Dieppe et Caudan ne fermeront pas
Initialement menacée, l'usine de Dieppe (Seine-Maritime), qui emploie plus de 405 personnes pour l'assemblage et le montage des véhicules de la célèbre marque sportive française, aurait obtenu un sursis d'au moins deux ans, a-t-on appris le 29 mai. Une réflexion sur l'avenir du site doit être engagée et un plan de reconversion est envisagé.
Également sur la sellette, la Fonderie de Bretagne de Caudan (Morbihan), qui emploie plus de 400 personnes et produit diverses pièces nécessaires aux moteurs et boites de vitesses, ne devrait pas être fermée. À l'issue d'un CSE extraordinaire le 29 mai, la direction du site et la CGT ont annoncé que l'usine continuerait de tourner et qu'aucun projet de reprise n'était envisagé à ce stade.
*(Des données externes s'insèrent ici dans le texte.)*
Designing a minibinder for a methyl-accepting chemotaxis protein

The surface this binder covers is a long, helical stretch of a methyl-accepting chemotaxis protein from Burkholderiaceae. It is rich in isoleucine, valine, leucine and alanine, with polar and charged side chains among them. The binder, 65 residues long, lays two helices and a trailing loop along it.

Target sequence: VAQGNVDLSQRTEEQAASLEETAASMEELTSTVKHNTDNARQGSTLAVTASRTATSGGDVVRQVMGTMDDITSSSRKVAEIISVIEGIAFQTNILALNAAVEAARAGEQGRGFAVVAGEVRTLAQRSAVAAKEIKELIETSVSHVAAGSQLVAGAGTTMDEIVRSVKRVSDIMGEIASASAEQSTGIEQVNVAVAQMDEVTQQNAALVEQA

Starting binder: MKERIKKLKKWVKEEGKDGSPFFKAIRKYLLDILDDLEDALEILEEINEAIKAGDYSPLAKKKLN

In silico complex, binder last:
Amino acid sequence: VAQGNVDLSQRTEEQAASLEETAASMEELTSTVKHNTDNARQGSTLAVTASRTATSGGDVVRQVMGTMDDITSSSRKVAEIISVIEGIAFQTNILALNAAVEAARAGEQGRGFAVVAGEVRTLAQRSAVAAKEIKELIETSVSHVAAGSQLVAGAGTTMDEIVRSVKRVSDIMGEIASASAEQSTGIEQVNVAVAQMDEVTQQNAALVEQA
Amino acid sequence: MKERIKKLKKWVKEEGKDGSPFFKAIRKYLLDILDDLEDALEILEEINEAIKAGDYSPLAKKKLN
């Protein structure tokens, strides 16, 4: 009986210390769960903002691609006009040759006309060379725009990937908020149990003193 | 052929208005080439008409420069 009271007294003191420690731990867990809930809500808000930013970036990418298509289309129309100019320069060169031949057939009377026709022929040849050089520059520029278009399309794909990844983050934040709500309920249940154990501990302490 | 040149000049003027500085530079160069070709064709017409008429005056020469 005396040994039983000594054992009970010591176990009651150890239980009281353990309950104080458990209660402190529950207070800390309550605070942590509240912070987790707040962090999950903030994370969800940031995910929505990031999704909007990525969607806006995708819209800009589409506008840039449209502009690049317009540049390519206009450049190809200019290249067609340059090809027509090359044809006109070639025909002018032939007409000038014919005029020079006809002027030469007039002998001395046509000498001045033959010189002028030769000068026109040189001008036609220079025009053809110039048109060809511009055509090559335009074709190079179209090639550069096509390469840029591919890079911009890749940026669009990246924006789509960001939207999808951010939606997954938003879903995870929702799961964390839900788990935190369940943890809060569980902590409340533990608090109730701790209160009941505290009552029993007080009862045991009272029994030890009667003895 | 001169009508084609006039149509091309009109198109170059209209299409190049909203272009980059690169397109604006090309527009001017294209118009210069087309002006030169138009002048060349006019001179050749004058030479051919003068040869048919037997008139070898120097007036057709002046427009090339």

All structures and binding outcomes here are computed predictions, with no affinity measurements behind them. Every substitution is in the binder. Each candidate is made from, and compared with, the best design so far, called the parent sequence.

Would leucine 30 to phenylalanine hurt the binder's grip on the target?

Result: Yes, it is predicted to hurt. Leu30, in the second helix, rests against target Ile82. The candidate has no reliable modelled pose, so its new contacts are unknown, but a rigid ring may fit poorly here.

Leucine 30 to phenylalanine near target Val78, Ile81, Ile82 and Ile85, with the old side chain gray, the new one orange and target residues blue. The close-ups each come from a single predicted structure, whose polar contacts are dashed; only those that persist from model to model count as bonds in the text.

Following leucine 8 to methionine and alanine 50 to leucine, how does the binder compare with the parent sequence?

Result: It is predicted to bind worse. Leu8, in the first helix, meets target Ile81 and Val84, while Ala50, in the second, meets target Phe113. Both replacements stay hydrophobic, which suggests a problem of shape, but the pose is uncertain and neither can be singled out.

Enfin, le Technocentre de Guyancourt (Yvelines), qui rassemble environ 12 000 personnes pour la définition et la conception des gammes des marques Renault, Dacia et Renault Samsung Motors, est également concerné par le plan. Le groupe prévoit d'y "réorganiser ses activités", sans que plus de précisions ne soient apportées pour l'instant.